STORED DATA:

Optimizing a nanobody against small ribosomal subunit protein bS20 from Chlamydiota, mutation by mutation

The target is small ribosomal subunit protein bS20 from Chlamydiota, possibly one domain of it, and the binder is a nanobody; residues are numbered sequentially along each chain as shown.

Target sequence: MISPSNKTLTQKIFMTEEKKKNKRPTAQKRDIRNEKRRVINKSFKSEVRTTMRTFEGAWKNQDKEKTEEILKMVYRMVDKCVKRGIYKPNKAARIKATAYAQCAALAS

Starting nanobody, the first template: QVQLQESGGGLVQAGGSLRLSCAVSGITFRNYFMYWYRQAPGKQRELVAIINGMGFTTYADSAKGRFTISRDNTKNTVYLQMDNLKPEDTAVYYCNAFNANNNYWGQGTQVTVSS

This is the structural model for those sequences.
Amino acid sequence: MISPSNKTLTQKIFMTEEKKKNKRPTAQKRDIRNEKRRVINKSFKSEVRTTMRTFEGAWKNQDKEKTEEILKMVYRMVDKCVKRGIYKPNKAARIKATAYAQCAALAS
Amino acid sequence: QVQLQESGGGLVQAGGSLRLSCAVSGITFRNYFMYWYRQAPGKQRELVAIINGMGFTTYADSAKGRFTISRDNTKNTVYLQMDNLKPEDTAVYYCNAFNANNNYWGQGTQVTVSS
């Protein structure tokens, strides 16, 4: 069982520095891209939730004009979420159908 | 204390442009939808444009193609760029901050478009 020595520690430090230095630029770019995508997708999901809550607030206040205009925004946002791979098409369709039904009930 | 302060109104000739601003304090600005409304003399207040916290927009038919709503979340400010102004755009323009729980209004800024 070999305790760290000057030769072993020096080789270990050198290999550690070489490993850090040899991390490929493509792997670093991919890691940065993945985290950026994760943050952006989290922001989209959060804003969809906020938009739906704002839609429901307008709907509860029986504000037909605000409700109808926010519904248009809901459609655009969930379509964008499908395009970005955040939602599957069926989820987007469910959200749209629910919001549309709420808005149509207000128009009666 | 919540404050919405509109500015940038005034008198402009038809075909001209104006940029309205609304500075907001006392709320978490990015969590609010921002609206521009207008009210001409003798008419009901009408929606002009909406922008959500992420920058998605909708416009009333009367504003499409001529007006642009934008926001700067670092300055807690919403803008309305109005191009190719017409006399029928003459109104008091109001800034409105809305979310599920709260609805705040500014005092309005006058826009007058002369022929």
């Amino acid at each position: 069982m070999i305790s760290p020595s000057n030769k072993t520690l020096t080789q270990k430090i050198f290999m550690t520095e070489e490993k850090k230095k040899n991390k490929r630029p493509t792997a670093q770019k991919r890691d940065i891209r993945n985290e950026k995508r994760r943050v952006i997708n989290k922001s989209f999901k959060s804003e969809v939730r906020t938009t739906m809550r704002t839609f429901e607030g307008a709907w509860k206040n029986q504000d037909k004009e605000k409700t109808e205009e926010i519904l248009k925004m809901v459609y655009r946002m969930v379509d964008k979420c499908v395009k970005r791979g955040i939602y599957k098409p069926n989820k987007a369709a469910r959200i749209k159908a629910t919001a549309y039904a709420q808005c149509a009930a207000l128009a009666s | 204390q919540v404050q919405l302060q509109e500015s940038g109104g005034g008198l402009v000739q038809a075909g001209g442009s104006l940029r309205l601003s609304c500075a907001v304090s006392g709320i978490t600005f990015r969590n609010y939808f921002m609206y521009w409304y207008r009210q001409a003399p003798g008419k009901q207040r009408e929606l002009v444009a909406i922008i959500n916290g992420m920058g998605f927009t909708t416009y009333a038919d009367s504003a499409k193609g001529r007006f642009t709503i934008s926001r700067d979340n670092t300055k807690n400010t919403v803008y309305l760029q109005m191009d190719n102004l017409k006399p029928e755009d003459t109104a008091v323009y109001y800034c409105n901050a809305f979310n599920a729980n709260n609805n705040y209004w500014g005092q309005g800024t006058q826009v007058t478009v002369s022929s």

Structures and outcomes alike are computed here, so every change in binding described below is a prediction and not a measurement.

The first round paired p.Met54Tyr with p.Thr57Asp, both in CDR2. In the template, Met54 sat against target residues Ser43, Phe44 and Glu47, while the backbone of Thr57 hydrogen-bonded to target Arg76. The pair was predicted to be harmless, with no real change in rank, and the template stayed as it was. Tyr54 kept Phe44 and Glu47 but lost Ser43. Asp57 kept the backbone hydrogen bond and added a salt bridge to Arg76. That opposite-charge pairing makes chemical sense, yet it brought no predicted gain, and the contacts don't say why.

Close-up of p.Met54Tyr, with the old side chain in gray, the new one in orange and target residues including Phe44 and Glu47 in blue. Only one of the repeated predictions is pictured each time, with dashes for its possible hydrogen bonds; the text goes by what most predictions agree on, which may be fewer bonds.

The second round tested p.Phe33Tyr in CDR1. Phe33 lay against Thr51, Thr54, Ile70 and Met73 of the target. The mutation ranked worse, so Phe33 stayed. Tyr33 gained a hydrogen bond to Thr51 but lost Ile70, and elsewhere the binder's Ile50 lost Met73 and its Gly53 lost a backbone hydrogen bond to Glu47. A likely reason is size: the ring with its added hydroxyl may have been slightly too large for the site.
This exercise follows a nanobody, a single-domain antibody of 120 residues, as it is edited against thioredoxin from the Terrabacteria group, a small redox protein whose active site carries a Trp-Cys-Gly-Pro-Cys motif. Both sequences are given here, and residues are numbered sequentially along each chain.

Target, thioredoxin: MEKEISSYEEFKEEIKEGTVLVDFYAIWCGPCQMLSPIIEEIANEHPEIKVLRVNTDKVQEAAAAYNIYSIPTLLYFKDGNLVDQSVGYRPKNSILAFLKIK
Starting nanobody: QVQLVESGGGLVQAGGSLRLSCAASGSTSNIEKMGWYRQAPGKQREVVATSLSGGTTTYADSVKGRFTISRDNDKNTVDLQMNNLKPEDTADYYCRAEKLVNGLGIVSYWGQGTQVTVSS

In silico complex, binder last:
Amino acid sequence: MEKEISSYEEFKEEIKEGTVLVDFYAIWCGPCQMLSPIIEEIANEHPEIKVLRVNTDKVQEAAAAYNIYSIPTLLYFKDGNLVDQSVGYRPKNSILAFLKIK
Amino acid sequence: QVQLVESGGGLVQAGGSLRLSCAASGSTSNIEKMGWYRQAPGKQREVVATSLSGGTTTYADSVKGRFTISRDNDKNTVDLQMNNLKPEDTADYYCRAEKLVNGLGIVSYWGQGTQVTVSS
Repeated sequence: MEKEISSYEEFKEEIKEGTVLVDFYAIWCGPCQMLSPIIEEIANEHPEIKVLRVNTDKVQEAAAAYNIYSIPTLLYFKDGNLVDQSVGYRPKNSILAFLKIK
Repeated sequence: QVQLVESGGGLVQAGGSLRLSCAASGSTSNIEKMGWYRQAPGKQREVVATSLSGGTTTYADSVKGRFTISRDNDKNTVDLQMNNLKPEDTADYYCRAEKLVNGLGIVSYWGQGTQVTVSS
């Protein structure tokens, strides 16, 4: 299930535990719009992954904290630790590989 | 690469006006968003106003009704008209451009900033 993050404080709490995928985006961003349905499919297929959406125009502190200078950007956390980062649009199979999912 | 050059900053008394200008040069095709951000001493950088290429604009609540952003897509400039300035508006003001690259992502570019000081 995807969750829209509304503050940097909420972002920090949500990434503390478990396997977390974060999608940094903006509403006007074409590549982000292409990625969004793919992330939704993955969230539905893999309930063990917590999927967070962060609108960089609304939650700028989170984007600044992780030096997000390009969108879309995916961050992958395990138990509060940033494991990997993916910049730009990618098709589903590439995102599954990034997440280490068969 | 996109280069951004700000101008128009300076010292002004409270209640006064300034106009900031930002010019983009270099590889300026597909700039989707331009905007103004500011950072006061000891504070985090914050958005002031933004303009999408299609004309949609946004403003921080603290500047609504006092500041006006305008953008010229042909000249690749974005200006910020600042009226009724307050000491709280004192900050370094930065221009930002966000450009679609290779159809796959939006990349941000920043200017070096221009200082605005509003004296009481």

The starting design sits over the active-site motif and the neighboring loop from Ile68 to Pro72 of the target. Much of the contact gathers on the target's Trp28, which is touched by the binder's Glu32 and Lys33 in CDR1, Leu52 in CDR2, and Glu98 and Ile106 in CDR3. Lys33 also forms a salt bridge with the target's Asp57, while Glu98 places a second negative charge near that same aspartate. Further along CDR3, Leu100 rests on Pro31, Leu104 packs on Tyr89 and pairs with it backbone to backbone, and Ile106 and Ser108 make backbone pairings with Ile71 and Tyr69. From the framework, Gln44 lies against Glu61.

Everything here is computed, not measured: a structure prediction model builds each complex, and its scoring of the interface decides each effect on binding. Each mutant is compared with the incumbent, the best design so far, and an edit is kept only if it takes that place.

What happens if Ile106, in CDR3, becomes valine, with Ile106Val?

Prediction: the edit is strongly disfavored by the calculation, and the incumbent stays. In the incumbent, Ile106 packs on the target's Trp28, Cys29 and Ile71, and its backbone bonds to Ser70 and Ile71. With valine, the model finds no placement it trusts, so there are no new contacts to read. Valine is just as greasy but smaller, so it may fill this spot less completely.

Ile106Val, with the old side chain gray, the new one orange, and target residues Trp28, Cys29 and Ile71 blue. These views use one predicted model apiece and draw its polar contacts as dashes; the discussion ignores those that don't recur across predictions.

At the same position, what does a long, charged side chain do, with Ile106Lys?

PROBLEM REQUIREMENTS: Nothing outside the span should appear: transcribe the lines from the one containing "Everything here is" through the last line of the records.

RESULT:
Everything here is computed, not measured: a structure prediction model builds each complex, and its scoring of the interface decides each effect on binding. Each mutant is compared with the incumbent, the best design so far, and an edit is kept only if it takes that place.

What happens if Ile106, in CDR3, becomes valine, with Ile106Val?

Prediction: the edit is strongly disfavored by the calculation, and the incumbent stays. In the incumbent, Ile106 packs on the target's Trp28, Cys29 and Ile71, and its backbone bonds to Ser70 and Ile71. With valine, the model finds no placement it trusts, so there are no new contacts to read. Valine is just as greasy but smaller, so it may fill this spot less completely.

Ile106Val, with the old side chain gray, the new one orange, and target residues Trp28, Cys29 and Ile71 blue. These views use one predicted model apiece and draw its polar contacts as dashes; the discussion ignores those that don't recur across predictions.

At the same position, what does a long, charged side chain do, with Ile106Lys?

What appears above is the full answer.